Goal of the exercise: Starting with the line that contains "Client: What happens with E14->H and K19->F?" and ending with the last line of the entries, repeat exactly those lines and nothing else, pictures excluded.

Exercise material:
┌──

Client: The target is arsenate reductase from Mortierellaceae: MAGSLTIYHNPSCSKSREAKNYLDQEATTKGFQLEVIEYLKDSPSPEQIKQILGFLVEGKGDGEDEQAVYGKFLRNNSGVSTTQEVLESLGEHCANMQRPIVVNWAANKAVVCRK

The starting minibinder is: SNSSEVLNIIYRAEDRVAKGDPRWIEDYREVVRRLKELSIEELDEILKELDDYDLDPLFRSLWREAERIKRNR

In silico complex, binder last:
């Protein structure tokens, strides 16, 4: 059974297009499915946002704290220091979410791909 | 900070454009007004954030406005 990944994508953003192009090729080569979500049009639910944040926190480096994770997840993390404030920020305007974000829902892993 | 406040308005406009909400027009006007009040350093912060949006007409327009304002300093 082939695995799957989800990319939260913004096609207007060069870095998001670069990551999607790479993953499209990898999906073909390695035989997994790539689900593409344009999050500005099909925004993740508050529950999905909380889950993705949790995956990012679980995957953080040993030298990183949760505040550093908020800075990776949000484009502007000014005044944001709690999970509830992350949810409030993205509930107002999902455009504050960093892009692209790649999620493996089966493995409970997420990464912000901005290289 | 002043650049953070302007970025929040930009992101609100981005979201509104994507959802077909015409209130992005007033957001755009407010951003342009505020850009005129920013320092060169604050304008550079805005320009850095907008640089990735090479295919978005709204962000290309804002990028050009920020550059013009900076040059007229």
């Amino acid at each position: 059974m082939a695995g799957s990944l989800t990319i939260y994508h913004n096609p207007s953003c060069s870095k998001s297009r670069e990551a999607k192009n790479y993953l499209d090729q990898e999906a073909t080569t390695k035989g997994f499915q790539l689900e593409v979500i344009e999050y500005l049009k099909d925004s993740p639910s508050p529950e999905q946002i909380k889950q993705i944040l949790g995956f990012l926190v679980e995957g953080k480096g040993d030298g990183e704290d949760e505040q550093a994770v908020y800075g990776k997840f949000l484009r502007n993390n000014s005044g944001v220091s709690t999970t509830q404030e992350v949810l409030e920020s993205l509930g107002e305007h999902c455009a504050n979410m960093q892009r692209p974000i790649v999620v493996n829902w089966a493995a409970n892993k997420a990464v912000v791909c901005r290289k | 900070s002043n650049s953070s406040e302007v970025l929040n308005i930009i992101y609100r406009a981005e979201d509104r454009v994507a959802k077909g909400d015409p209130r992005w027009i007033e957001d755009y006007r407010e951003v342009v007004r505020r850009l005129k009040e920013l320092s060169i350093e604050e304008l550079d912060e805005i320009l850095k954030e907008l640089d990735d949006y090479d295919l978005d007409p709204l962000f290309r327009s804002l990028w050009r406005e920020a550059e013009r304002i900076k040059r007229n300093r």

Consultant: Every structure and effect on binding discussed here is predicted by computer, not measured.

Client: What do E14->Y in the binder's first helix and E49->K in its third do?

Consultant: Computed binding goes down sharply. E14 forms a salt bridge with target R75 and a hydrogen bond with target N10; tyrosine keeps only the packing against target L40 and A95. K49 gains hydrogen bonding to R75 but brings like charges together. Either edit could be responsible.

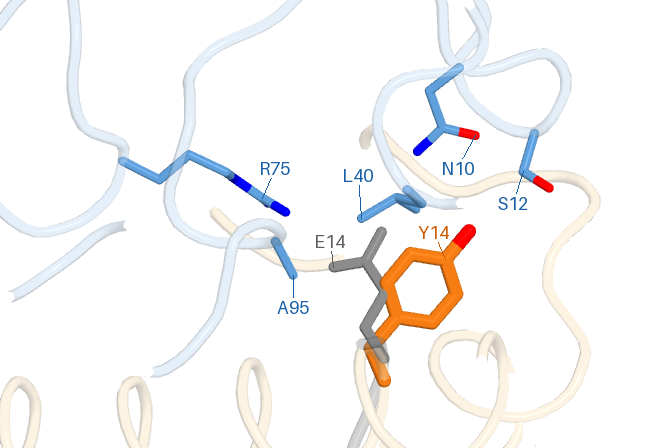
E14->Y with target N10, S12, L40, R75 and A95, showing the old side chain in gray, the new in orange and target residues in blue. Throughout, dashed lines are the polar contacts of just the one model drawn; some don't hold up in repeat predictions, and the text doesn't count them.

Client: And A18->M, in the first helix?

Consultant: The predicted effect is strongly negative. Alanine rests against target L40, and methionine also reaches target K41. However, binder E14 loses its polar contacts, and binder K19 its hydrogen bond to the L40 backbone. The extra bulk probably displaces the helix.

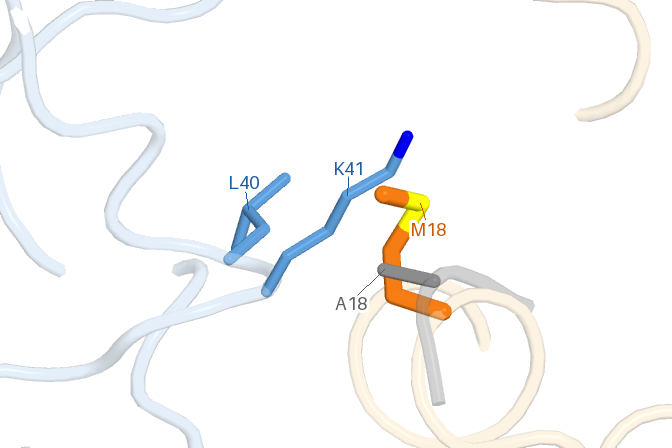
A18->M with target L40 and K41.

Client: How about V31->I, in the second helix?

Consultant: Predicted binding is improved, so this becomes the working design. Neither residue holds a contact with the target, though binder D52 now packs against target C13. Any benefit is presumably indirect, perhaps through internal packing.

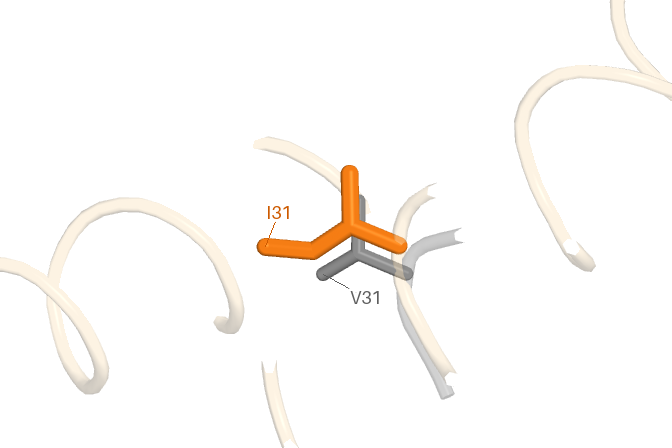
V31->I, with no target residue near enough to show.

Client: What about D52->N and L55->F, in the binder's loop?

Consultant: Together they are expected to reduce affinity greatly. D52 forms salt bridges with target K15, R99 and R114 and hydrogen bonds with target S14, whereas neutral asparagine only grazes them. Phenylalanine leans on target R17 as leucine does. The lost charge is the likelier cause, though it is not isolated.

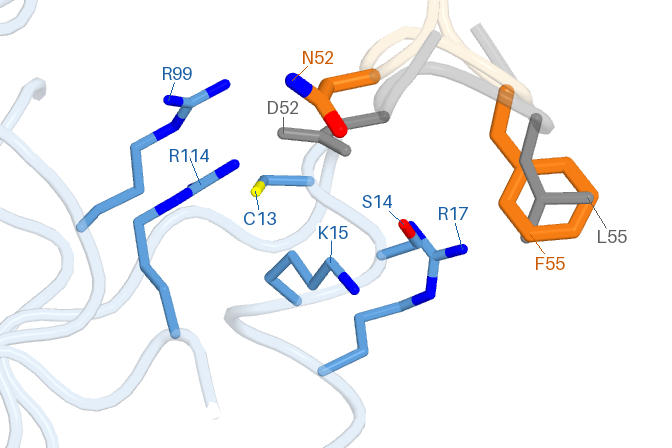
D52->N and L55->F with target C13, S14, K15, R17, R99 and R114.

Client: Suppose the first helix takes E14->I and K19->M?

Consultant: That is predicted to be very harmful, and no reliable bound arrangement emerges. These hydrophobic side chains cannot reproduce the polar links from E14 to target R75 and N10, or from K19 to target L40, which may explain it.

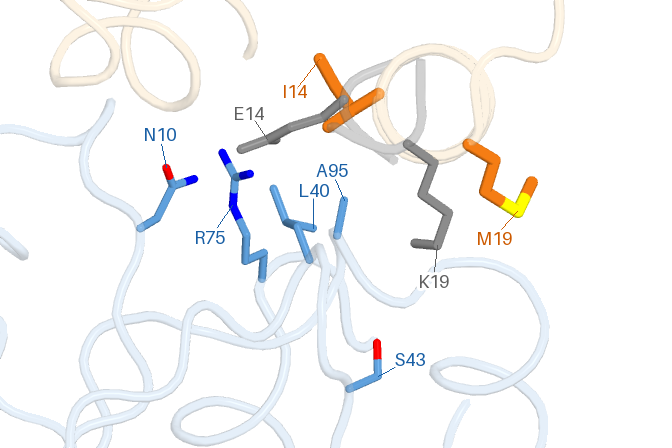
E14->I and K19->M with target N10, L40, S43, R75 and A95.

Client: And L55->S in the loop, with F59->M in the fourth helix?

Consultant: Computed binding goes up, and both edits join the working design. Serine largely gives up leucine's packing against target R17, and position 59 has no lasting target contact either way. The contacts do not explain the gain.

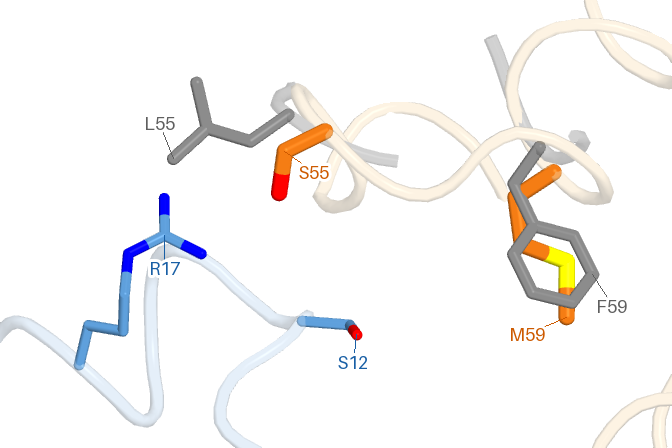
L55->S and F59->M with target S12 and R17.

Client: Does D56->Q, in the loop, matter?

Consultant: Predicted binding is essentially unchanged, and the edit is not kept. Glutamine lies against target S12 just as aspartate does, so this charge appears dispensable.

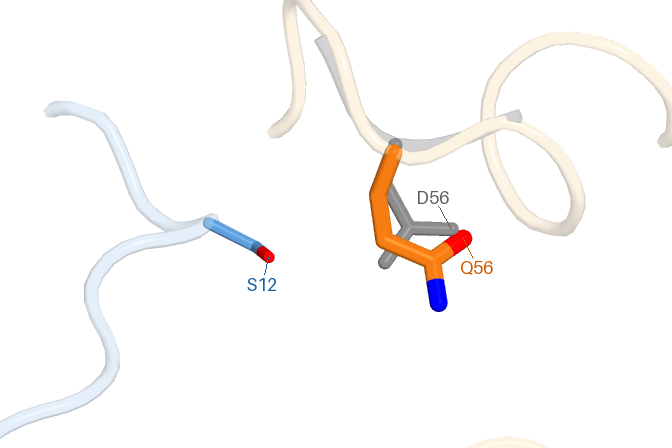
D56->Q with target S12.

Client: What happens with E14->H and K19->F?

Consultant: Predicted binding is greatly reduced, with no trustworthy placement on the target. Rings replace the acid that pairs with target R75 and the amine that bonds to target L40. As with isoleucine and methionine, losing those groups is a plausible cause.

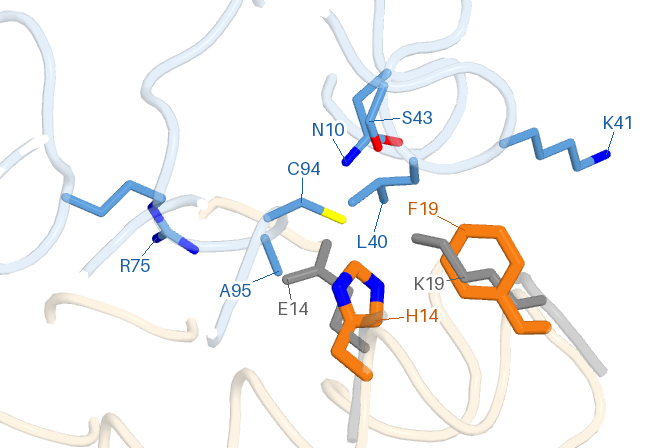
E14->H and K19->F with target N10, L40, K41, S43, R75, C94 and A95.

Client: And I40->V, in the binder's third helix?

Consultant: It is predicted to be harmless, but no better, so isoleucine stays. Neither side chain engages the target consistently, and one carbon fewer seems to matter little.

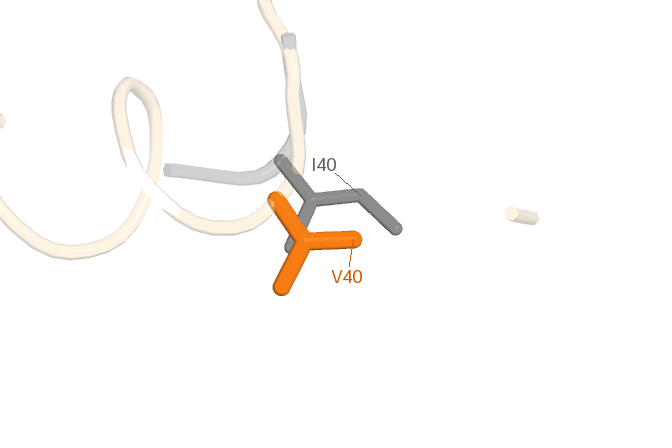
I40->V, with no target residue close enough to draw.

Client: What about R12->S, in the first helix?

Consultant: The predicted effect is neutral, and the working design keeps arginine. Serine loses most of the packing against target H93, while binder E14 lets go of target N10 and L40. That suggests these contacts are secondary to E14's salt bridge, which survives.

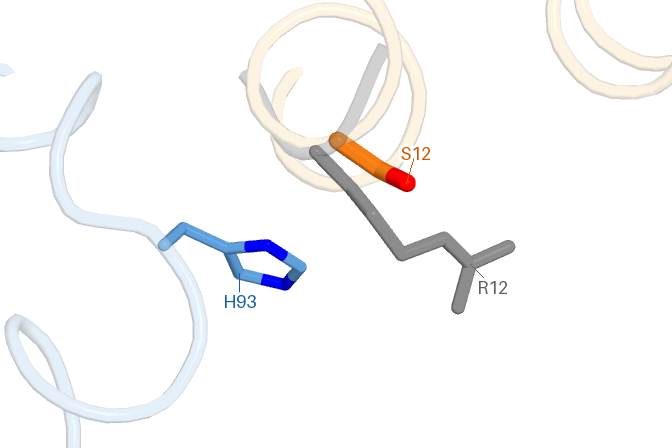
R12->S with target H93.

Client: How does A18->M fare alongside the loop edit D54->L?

└──

Result for this task:
Client: What happens with E14->H and K19->F?

Consultant: Predicted binding is greatly reduced, with no trustworthy placement on the target. Rings replace the acid that pairs with target R75 and the amine that bonds to target L40. As with isoleucine and methionine, losing those groups is a plausible cause.

E14->H and K19->F with target N10, L40, K41, S43, R75, C94 and A95.

Client: And I40->V, in the binder's third helix?

Consultant: It is predicted to be harmless, but no better, so isoleucine stays. Neither side chain engages the target consistently, and one carbon fewer seems to matter little.

I40->V, with no target residue close enough to draw.

Client: What about R12->S, in the first helix?

Consultant: The predicted effect is neutral, and the working design keeps arginine. Serine loses most of the packing against target H93, while binder E14 lets go of target N10 and L40. That suggests these contacts are secondary to E14's salt bridge, which survives.

R12->S with target H93.

Client: How does A18->M fare alongside the loop edit D54->L?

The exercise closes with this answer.